Take the entries that follow and return exactly the lines from the one holding "The candidate p.Leu7Trp" through the one holding "The p.Leu35Ala substitution", both included. Nothing else is needed.

··· Data under study

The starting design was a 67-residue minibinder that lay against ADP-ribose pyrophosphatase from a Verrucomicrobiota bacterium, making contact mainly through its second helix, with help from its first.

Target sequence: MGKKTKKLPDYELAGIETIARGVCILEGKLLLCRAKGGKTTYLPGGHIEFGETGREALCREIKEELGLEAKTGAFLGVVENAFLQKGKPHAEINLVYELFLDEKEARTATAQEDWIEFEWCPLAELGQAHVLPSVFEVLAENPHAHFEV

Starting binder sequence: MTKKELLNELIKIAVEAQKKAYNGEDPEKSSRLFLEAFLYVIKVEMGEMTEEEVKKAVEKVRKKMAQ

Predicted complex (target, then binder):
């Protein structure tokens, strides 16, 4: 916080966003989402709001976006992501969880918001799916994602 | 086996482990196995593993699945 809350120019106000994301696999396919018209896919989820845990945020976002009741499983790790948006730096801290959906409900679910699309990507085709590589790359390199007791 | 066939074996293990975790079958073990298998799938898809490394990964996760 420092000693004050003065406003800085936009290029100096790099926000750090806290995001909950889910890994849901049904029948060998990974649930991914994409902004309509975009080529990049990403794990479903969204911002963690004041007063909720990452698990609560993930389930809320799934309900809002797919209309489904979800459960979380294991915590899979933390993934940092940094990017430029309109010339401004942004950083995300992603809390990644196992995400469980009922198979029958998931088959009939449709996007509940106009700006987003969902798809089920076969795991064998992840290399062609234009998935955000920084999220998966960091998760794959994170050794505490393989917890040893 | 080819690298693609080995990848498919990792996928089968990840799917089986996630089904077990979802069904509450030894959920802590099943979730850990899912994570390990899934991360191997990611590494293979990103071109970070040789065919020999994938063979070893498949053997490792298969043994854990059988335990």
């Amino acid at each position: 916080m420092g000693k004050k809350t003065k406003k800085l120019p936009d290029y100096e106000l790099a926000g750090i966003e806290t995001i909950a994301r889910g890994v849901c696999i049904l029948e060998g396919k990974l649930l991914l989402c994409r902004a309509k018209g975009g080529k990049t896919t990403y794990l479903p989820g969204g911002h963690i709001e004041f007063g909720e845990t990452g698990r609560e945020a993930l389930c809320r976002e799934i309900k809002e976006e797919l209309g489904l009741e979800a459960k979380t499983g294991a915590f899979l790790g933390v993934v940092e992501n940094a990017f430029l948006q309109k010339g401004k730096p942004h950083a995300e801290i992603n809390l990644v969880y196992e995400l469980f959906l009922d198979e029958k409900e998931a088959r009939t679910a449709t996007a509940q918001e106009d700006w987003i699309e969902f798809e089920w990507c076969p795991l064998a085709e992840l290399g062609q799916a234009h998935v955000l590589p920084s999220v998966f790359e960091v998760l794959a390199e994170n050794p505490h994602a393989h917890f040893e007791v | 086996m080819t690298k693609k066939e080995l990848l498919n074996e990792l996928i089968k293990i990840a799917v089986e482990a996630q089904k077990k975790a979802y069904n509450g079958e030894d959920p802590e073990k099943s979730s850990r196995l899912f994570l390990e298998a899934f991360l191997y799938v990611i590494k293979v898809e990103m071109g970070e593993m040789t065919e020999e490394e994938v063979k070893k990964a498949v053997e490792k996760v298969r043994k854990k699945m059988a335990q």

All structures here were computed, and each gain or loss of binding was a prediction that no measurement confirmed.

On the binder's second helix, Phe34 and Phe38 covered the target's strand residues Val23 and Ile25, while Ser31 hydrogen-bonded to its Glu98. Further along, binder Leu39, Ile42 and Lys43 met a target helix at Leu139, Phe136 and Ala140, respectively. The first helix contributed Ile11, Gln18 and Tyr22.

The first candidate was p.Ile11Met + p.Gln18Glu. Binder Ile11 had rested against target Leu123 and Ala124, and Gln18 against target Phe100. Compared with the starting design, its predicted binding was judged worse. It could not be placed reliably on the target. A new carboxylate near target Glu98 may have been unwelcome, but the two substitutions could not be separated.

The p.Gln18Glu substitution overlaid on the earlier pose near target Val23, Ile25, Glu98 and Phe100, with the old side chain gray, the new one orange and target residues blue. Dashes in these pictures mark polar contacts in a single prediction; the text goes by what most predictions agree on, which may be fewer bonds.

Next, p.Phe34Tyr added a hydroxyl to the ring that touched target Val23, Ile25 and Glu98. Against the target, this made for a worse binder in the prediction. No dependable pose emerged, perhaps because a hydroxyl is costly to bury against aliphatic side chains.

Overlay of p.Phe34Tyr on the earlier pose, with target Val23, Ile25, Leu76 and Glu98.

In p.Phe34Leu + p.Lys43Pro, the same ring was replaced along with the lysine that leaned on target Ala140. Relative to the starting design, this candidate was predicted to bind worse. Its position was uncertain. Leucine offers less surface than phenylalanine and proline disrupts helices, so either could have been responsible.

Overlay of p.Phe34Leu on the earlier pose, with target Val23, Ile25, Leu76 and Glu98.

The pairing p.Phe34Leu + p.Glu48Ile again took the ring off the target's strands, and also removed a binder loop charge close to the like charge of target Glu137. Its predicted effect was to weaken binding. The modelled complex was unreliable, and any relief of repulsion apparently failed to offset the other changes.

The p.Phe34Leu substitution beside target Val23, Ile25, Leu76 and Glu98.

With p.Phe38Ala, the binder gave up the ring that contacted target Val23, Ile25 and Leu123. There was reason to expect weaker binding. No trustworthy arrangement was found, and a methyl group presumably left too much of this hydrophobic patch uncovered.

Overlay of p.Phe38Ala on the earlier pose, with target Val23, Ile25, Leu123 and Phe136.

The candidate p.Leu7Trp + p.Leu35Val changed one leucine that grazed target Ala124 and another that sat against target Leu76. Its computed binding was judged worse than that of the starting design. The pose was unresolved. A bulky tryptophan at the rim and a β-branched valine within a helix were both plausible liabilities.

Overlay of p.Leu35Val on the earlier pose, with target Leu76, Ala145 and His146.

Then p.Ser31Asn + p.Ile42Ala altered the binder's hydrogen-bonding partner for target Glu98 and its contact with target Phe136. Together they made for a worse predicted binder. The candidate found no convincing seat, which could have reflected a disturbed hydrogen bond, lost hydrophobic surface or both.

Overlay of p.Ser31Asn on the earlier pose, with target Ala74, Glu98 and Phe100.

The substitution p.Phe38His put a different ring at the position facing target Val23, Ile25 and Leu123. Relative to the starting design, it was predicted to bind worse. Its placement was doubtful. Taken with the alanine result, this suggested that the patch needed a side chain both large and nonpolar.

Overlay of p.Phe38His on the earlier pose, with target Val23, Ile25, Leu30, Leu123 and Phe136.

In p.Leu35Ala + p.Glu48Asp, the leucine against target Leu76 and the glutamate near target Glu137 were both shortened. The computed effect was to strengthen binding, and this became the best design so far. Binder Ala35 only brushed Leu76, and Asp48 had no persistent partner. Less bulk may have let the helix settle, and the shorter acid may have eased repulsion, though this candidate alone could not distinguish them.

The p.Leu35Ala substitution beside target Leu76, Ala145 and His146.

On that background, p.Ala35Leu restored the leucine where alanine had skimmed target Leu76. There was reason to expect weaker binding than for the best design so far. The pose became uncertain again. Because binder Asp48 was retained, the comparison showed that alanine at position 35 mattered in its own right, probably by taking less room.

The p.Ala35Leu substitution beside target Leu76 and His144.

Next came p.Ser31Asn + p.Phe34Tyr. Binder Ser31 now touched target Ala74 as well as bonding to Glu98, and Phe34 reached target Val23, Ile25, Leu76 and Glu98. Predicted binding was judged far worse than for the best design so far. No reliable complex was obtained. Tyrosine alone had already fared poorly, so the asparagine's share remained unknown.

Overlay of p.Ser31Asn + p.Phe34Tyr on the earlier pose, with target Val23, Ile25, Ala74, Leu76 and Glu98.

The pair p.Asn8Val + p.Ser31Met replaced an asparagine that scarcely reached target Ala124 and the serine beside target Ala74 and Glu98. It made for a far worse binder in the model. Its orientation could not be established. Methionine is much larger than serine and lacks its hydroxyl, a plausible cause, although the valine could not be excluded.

······

#### Output for this task
The candidate p.Leu7Trp + p.Leu35Val changed one leucine that grazed target Ala124 and another that sat against target Leu76. Its computed binding was judged worse than that of the starting design. The pose was unresolved. A bulky tryptophan at the rim and a β-branched valine within a helix were both plausible liabilities.

Overlay of p.Leu35Val on the earlier pose, with target Leu76, Ala145 and His146.

Then p.Ser31Asn + p.Ile42Ala altered the binder's hydrogen-bonding partner for target Glu98 and its contact with target Phe136. Together they made for a worse predicted binder. The candidate found no convincing seat, which could have reflected a disturbed hydrogen bond, lost hydrophobic surface or both.

Overlay of p.Ser31Asn on the earlier pose, with target Ala74, Glu98 and Phe100.

The substitution p.Phe38His put a different ring at the position facing target Val23, Ile25 and Leu123. Relative to the starting design, it was predicted to bind worse. Its placement was doubtful. Taken with the alanine result, this suggested that the patch needed a side chain both large and nonpolar.

Overlay of p.Phe38His on the earlier pose, with target Val23, Ile25, Leu30, Leu123 and Phe136.

In p.Leu35Ala + p.Glu48Asp, the leucine against target Leu76 and the glutamate near target Glu137 were both shortened. The computed effect was to strengthen binding, and this became the best design so far. Binder Ala35 only brushed Leu76, and Asp48 had no persistent partner. Less bulk may have let the helix settle, and the shorter acid may have eased repulsion, though this candidate alone could not distinguish them.

The p.Leu35Ala substitution beside target Leu76, Ala145 and His146.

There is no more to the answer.